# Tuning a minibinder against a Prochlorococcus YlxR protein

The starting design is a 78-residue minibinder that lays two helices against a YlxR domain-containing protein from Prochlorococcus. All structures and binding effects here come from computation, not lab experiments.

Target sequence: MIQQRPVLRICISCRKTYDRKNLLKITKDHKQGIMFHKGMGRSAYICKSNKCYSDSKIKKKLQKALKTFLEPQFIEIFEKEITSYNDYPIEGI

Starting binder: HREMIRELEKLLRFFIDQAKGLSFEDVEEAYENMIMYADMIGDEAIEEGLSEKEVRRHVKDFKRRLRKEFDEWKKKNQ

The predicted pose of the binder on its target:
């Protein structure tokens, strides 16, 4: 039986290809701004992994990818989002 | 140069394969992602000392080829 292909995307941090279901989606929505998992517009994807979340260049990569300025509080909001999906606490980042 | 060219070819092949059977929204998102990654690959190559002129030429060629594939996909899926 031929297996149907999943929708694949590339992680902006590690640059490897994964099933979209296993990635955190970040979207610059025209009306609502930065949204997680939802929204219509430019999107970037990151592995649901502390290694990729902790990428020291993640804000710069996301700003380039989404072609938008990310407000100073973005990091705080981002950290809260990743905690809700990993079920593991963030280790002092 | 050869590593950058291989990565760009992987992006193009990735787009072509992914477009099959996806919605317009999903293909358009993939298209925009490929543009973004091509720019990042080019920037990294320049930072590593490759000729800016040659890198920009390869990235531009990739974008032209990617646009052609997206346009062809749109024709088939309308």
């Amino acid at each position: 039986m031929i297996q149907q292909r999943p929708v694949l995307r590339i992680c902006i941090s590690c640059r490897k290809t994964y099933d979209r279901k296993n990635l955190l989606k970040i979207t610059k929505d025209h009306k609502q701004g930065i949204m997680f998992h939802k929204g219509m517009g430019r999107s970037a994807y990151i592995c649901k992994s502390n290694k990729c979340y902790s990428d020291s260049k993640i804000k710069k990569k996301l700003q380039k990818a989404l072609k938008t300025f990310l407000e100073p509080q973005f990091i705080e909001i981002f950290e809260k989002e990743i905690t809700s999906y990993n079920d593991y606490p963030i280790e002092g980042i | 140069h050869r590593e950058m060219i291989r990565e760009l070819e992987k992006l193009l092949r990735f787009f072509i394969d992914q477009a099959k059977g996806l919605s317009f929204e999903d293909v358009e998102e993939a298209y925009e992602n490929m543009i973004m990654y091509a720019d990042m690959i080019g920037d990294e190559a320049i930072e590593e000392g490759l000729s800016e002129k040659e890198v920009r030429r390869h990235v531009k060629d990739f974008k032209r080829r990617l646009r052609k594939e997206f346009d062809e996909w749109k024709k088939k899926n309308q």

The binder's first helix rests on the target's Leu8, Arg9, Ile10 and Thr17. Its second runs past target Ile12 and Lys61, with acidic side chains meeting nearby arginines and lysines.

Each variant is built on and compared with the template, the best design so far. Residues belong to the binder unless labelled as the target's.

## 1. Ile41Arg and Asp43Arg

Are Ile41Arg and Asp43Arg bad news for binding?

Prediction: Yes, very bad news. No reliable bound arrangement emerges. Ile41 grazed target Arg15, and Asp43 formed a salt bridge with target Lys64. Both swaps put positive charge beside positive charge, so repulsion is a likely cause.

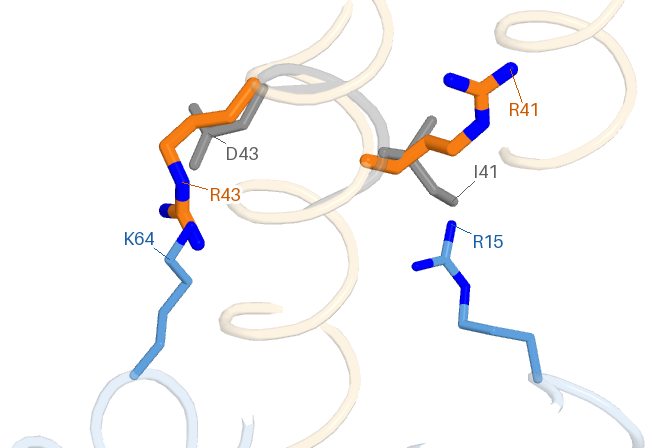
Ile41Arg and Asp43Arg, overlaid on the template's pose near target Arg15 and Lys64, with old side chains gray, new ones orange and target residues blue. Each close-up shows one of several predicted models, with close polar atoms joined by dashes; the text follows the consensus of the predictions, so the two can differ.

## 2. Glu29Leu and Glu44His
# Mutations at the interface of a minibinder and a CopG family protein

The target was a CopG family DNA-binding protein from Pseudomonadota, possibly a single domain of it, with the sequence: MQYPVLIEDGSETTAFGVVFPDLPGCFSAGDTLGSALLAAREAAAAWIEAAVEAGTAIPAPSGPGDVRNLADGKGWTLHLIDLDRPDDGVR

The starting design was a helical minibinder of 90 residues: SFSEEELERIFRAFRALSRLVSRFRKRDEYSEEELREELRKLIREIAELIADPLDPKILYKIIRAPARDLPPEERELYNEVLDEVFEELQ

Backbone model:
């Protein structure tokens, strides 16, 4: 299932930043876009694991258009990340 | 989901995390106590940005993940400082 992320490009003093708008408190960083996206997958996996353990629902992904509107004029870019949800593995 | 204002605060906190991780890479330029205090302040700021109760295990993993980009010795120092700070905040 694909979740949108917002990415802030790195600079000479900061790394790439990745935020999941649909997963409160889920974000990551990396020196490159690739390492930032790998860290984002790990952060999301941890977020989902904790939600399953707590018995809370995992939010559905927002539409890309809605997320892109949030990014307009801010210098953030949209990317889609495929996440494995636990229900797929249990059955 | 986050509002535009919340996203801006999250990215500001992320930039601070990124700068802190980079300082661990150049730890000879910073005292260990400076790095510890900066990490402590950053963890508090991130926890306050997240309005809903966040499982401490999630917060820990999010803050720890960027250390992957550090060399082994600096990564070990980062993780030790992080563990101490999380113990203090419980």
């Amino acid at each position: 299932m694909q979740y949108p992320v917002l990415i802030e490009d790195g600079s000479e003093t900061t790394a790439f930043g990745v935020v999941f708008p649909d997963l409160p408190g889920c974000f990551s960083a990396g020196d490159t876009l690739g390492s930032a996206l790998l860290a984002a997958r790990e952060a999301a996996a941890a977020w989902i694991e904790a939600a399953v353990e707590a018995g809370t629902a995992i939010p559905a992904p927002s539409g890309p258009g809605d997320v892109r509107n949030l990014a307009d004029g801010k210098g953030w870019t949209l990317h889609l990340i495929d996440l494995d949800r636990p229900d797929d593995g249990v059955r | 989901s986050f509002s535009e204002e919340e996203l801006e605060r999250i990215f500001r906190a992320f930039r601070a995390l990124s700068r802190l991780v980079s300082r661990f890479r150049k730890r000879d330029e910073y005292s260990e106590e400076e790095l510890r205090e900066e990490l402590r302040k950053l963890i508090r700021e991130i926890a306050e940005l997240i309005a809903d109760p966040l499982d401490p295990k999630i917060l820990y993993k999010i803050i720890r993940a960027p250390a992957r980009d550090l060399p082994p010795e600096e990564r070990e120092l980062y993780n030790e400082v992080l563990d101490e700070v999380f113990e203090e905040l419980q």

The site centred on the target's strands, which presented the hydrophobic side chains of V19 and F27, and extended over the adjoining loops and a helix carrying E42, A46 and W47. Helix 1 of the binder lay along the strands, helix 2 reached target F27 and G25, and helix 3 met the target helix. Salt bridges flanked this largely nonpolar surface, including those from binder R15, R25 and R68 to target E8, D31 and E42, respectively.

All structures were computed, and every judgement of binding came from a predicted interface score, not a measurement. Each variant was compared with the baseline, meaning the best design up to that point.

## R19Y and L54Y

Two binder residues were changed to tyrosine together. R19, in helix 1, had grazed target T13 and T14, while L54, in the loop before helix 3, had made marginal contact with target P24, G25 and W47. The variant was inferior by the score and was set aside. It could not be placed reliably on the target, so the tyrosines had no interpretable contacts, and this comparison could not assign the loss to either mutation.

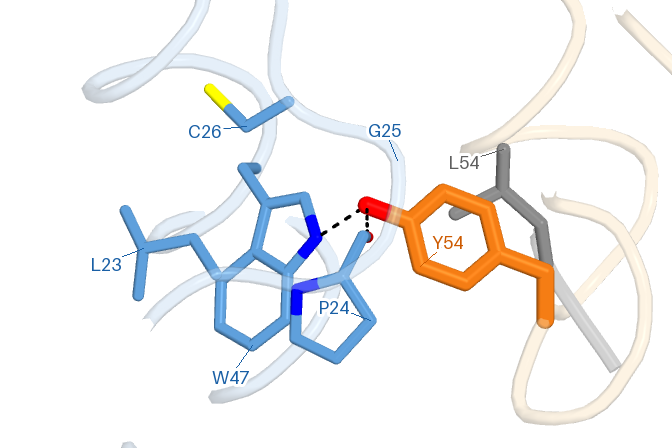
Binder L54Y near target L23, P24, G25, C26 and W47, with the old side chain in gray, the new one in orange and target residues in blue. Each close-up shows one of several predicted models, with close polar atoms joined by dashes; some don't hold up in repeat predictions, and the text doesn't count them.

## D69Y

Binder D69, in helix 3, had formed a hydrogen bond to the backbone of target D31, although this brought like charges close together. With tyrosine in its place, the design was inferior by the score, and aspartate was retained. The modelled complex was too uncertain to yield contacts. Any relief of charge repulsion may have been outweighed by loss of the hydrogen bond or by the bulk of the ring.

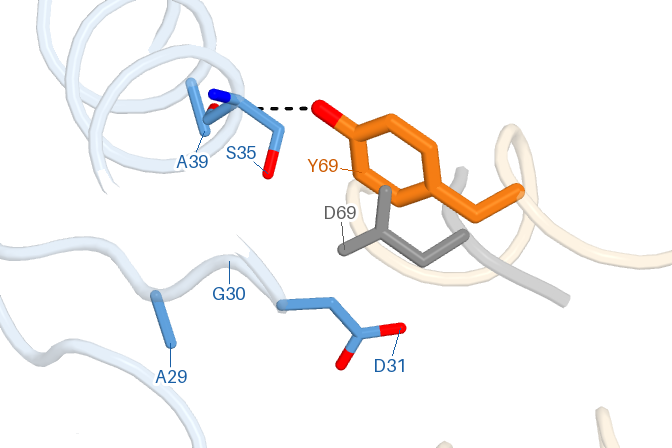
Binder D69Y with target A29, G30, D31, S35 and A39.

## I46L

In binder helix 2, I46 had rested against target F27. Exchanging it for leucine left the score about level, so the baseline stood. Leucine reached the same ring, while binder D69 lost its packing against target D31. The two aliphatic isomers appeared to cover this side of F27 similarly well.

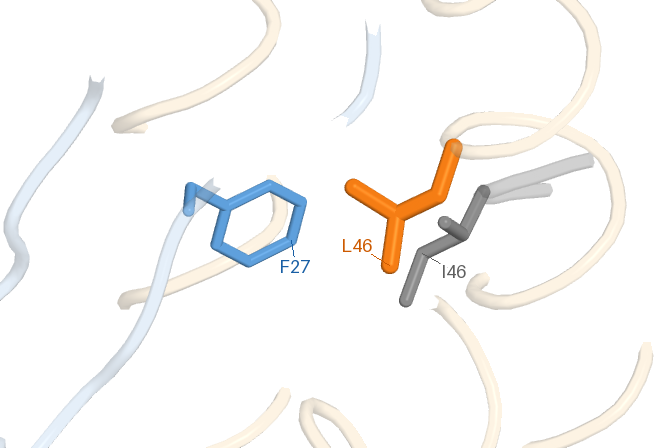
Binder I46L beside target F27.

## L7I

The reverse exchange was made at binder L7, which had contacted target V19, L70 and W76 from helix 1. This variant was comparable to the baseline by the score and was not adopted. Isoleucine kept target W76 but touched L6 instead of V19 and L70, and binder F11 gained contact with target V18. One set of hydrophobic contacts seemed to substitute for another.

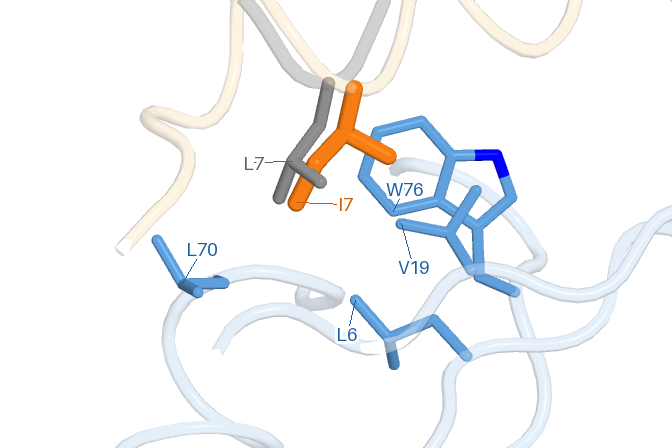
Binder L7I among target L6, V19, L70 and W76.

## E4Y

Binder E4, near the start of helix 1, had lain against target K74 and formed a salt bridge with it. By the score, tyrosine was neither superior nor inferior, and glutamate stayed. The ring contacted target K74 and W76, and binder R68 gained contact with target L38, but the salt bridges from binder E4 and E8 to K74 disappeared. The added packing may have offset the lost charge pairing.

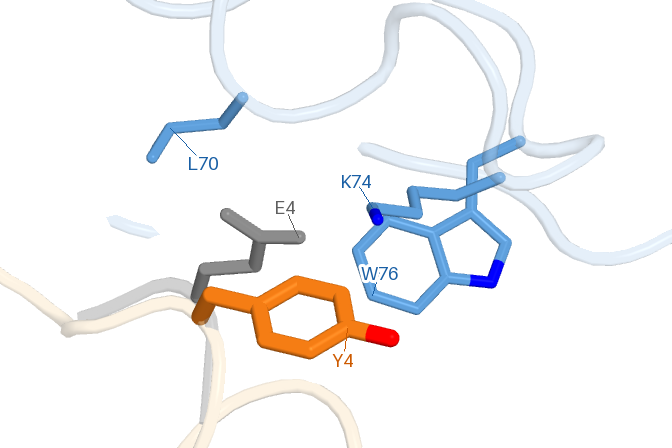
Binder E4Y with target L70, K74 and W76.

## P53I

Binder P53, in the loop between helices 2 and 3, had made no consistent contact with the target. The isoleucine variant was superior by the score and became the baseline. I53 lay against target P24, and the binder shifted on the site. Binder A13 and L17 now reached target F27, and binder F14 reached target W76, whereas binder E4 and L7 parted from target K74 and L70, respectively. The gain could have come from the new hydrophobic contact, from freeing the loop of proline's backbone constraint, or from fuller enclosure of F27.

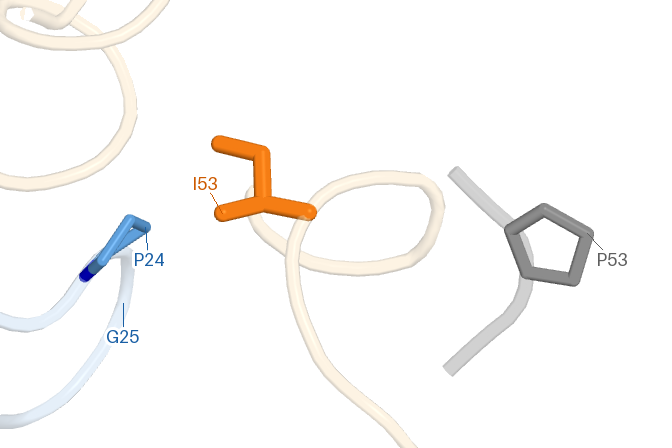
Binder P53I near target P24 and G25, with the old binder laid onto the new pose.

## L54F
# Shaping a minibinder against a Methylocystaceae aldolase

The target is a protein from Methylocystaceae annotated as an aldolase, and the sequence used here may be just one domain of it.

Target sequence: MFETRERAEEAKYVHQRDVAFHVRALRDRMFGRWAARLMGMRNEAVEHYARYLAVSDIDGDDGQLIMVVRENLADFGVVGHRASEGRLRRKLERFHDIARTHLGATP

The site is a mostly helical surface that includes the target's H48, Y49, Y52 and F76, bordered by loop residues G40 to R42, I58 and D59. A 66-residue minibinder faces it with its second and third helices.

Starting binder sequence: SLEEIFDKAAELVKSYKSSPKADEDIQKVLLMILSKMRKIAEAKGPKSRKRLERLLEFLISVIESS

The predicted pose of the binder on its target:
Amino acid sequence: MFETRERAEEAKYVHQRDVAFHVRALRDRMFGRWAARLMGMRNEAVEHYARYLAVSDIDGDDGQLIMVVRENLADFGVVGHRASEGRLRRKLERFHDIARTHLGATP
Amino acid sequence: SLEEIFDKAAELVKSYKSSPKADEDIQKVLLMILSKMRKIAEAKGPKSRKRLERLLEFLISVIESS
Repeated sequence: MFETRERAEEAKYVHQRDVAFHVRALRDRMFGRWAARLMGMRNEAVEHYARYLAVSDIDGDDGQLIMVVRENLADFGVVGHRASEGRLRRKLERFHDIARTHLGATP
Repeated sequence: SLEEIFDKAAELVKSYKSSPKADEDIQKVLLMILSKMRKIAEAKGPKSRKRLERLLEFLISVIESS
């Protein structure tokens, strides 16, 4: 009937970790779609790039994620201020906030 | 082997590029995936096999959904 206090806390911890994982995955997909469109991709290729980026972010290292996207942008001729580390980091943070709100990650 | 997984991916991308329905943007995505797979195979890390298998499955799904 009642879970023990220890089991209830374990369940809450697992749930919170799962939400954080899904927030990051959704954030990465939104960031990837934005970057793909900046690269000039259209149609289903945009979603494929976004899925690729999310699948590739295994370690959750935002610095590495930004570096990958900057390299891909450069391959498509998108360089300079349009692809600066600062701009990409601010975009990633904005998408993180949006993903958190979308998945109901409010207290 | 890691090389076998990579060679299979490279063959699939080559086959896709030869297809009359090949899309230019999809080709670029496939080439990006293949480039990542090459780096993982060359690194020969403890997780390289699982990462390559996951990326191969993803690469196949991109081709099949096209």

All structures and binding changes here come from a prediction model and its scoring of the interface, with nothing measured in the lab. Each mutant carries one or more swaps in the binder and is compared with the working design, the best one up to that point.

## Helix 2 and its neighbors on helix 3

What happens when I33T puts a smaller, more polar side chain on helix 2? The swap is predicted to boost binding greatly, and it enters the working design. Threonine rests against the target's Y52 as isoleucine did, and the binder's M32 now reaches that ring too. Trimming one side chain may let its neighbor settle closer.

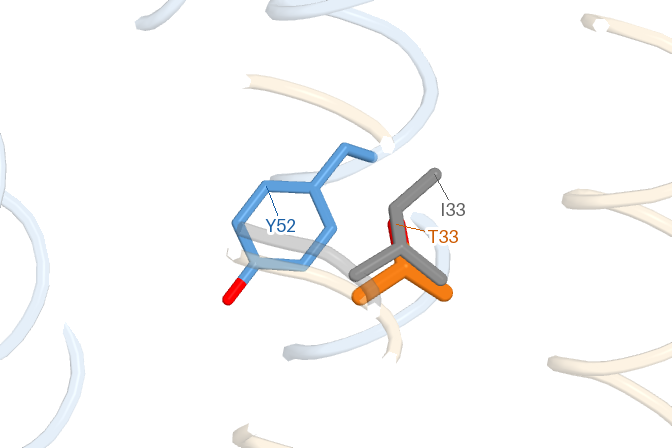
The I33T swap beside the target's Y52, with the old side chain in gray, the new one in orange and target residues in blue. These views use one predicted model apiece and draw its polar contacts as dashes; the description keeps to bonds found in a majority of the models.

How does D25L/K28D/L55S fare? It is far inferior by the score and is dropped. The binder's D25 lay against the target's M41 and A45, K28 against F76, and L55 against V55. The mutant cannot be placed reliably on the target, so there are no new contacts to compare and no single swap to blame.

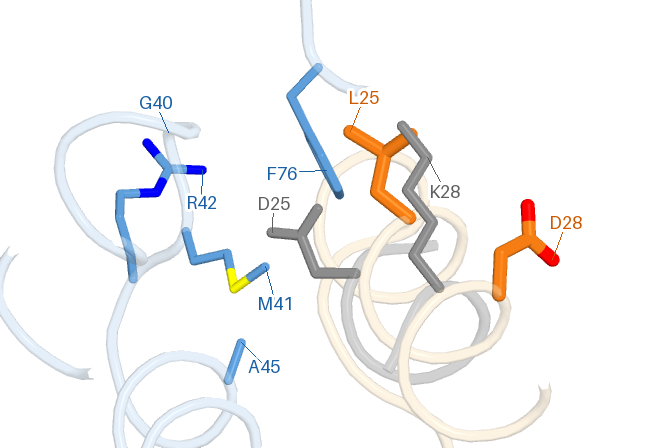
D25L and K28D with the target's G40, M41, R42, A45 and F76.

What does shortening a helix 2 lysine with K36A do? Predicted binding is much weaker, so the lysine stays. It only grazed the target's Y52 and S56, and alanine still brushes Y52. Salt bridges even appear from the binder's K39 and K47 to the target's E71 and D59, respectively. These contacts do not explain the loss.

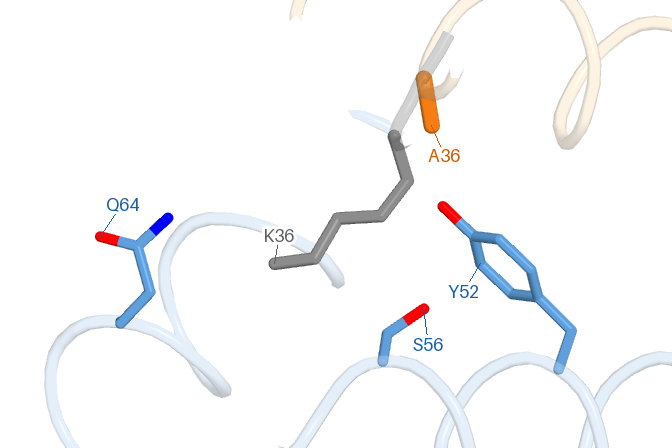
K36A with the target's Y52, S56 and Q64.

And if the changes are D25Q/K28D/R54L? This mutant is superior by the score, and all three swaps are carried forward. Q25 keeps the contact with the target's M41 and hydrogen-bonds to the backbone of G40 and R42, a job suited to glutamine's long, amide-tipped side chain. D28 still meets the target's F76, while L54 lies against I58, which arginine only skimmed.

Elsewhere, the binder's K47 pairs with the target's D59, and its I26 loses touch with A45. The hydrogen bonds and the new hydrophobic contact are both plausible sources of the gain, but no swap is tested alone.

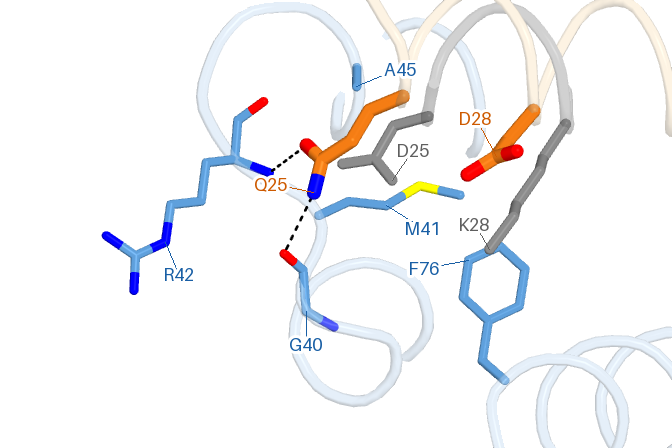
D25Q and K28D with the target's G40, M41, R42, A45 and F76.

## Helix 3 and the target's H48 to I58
______
(Task statement) Starting from the line containing "K36A with the target's Y52, S56 and Q64.", repeat each line exactly through the end of the entries, including the last, while leaving pictures out.

(Exercise result)
K36A with the target's Y52, S56 and Q64.

And if the changes are D25Q/K28D/R54L? This mutant is superior by the score, and all three swaps are carried forward. Q25 keeps the contact with the target's M41 and hydrogen-bonds to the backbone of G40 and R42, a job suited to glutamine's long, amide-tipped side chain. D28 still meets the target's F76, while L54 lies against I58, which arginine only skimmed.

Elsewhere, the binder's K47 pairs with the target's D59, and its I26 loses touch with A45. The hydrogen bonds and the new hydrophobic contact are both plausible sources of the gain, but no swap is tested alone.

D25Q and K28D with the target's G40, M41, R42, A45 and F76.

## Helix 3 and the target's H48 to I58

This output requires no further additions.